### WORK ITEM
Return only the lines below starting at the line containing "Q: With residues" and ending at the line containing "Q: What about L112→M in CDR3?", both included, exactly as they are and with no pictures.

### DATA
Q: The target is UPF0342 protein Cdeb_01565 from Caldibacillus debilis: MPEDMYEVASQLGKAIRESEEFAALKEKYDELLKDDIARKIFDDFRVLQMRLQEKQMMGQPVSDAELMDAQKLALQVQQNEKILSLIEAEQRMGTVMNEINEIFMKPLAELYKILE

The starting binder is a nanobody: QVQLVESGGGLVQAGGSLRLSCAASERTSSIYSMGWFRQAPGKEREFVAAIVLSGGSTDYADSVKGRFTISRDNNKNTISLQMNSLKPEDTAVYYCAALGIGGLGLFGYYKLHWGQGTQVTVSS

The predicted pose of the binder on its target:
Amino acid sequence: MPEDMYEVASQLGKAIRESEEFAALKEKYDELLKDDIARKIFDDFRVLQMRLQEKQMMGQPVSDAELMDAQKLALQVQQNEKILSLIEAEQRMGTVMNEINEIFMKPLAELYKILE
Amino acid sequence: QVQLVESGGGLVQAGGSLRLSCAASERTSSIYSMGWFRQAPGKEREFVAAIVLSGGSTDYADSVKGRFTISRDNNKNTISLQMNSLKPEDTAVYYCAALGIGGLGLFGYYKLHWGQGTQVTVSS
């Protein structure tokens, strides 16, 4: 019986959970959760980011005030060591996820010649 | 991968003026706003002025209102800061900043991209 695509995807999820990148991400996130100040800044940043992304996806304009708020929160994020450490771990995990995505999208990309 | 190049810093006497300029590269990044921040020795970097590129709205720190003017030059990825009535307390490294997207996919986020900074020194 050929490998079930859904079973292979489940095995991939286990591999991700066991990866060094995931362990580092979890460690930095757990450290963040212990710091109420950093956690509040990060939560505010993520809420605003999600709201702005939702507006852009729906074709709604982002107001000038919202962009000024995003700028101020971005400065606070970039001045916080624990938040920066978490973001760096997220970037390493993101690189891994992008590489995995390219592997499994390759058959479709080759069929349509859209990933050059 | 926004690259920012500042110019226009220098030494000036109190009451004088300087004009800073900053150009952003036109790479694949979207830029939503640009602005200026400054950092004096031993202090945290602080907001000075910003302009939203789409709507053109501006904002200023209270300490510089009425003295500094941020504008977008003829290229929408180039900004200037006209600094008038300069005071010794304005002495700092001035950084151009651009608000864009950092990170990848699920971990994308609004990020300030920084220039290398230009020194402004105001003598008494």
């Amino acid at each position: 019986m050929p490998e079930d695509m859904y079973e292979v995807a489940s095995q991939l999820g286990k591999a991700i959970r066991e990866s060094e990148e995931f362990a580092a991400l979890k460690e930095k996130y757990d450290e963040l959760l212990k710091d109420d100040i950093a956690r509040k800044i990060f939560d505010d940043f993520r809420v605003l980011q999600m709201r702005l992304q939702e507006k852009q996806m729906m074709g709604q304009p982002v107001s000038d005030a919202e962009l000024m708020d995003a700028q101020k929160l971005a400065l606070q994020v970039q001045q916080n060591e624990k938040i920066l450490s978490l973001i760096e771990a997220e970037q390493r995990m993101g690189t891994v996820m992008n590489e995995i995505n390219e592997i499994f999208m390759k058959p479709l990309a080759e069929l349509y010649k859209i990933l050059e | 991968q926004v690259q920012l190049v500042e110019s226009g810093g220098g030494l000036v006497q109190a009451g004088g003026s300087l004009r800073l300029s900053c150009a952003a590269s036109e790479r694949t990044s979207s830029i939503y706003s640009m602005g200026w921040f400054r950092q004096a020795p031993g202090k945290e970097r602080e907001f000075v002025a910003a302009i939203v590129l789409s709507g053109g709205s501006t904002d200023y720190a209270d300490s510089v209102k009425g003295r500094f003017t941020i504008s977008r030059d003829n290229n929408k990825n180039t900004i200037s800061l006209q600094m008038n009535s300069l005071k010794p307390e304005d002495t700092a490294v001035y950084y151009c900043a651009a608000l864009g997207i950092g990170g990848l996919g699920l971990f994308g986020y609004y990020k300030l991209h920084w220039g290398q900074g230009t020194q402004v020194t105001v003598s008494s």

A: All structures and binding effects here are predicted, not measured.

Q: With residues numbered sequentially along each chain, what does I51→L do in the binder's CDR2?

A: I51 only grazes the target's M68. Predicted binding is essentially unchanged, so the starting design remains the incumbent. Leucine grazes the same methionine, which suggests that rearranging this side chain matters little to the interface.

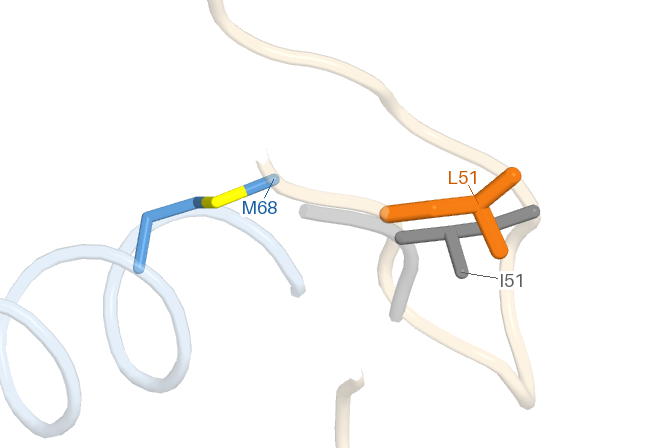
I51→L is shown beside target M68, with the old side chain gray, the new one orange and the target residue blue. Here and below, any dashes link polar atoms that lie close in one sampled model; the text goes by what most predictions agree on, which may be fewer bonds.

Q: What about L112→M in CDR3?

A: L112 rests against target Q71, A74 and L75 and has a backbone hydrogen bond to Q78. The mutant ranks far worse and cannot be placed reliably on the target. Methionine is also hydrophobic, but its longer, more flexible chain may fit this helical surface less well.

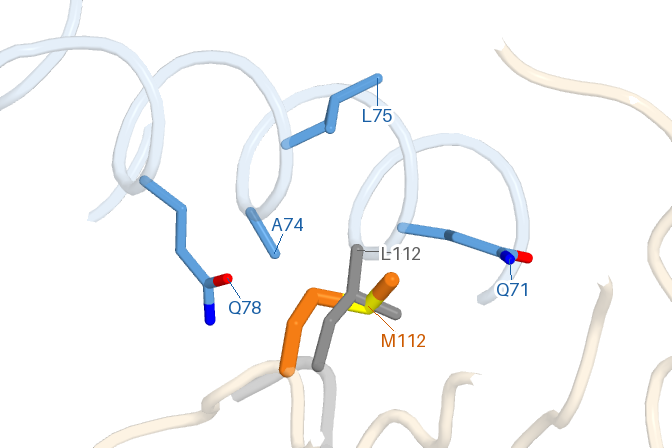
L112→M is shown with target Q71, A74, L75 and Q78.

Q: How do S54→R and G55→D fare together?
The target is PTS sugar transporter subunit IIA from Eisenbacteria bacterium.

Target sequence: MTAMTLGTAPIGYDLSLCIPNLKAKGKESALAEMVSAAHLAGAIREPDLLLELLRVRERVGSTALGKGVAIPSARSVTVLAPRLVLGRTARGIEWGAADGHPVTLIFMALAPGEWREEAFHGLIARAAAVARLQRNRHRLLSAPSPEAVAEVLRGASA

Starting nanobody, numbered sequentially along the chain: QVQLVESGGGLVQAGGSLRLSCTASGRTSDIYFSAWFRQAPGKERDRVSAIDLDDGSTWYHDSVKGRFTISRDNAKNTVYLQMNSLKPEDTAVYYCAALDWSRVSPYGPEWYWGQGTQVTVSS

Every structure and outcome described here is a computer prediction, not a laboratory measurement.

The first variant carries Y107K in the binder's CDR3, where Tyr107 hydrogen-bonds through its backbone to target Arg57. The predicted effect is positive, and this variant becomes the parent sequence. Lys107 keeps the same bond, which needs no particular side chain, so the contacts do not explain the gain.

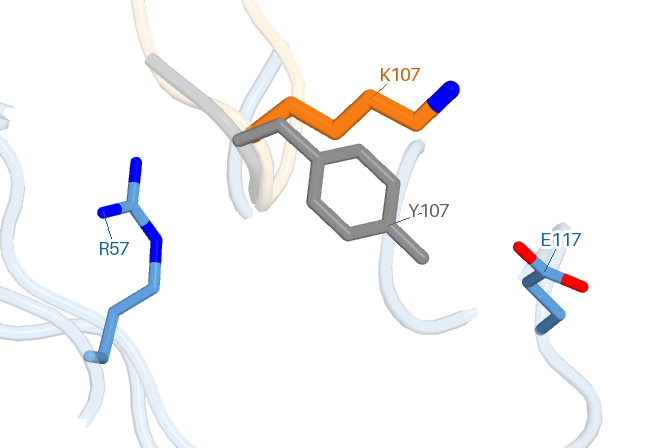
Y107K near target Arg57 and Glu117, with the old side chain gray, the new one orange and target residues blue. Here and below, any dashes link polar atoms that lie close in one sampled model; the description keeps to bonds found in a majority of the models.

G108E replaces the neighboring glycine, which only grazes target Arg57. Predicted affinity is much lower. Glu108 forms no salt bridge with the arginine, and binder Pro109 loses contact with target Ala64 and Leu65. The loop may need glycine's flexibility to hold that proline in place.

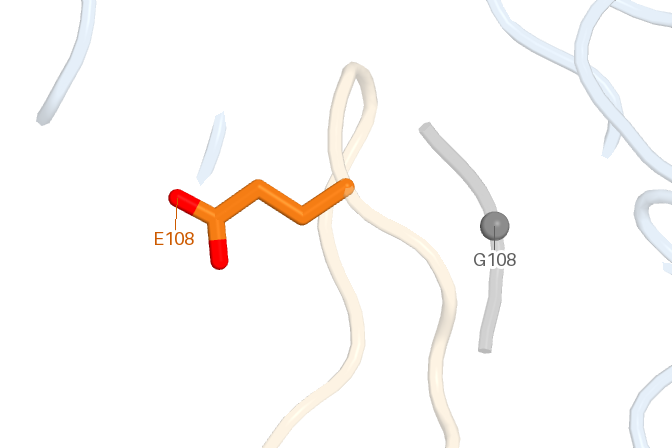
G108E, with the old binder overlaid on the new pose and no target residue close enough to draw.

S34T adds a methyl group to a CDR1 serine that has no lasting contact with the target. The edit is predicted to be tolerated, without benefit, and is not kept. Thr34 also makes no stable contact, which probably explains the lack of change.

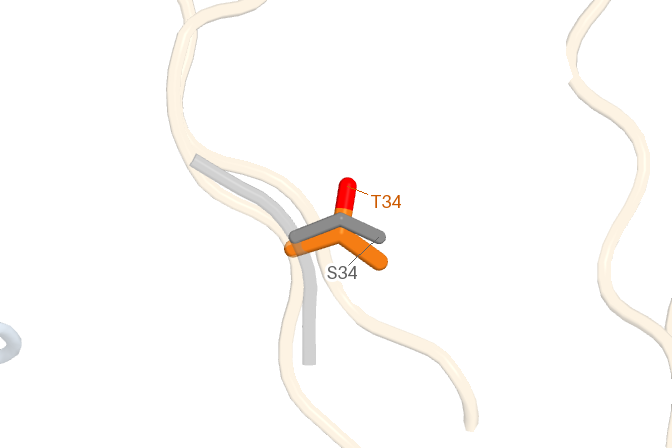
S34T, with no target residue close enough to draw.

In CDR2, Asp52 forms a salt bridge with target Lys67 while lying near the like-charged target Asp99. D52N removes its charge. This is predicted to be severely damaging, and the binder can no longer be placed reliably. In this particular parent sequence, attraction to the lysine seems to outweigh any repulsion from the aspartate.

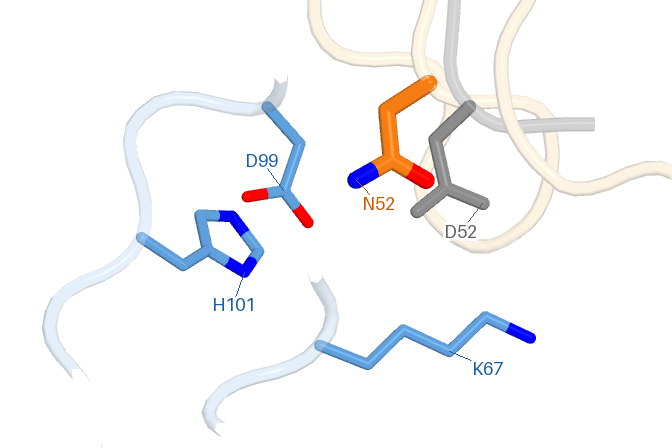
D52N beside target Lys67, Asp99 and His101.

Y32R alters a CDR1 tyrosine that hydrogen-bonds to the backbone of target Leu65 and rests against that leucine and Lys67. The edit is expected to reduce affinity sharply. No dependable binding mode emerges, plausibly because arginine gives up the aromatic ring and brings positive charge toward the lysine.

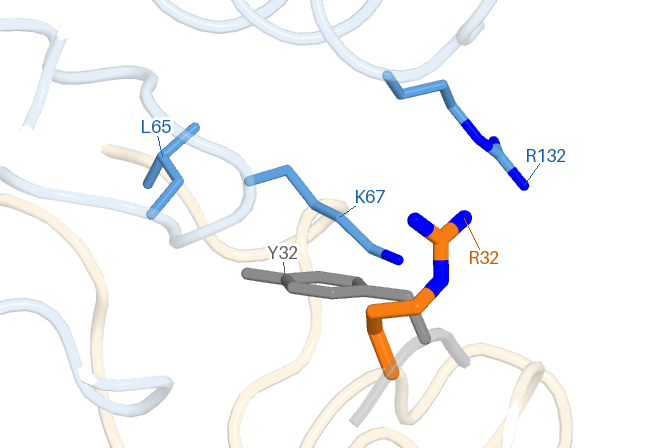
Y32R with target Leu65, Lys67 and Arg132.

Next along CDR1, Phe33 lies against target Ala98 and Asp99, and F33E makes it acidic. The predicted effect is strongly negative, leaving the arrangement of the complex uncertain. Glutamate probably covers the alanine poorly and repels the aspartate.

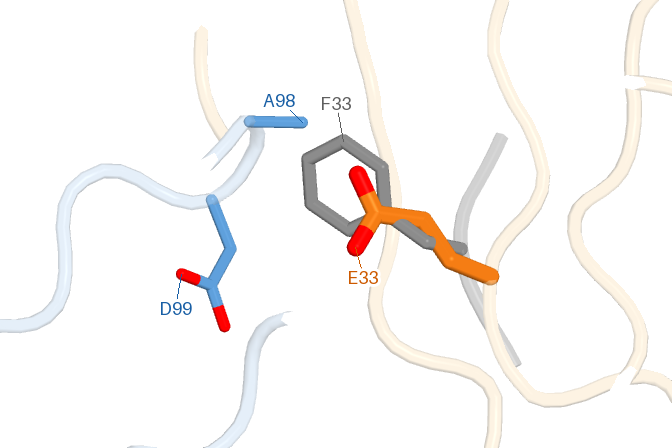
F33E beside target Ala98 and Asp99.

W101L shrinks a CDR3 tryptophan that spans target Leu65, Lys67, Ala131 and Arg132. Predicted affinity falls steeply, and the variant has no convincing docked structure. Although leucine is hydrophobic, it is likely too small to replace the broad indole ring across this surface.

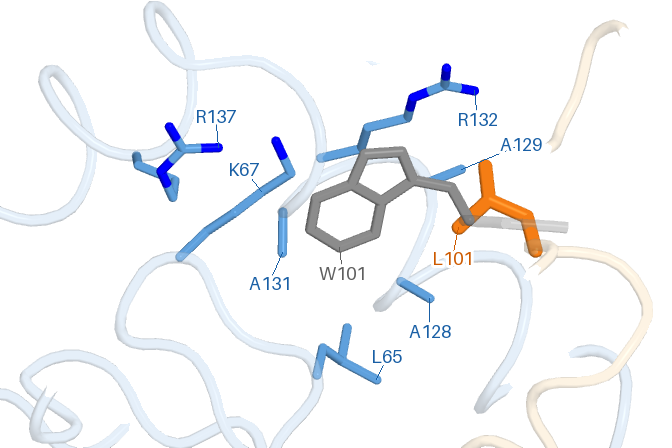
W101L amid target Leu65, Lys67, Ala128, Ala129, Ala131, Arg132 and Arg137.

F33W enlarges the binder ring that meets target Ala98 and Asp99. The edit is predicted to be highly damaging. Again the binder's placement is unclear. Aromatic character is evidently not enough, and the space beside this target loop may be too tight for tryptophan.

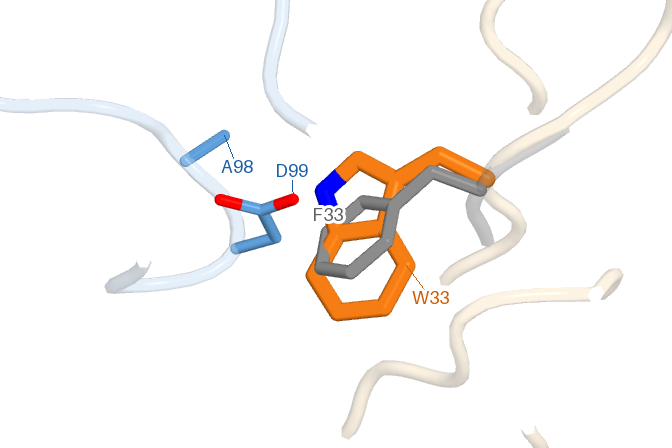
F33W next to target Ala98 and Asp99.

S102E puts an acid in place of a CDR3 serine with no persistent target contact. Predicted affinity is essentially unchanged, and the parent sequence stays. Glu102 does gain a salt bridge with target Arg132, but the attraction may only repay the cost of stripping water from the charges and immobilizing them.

### ANSWER SECTION
Q: With residues numbered sequentially along each chain, what does I51→L do in the binder's CDR2?

A: I51 only grazes the target's M68. Predicted binding is essentially unchanged, so the starting design remains the incumbent. Leucine grazes the same methionine, which suggests that rearranging this side chain matters little to the interface.

I51→L is shown beside target M68, with the old side chain gray, the new one orange and the target residue blue. Here and below, any dashes link polar atoms that lie close in one sampled model; the text goes by what most predictions agree on, which may be fewer bonds.

Q: What about L112→M in CDR3?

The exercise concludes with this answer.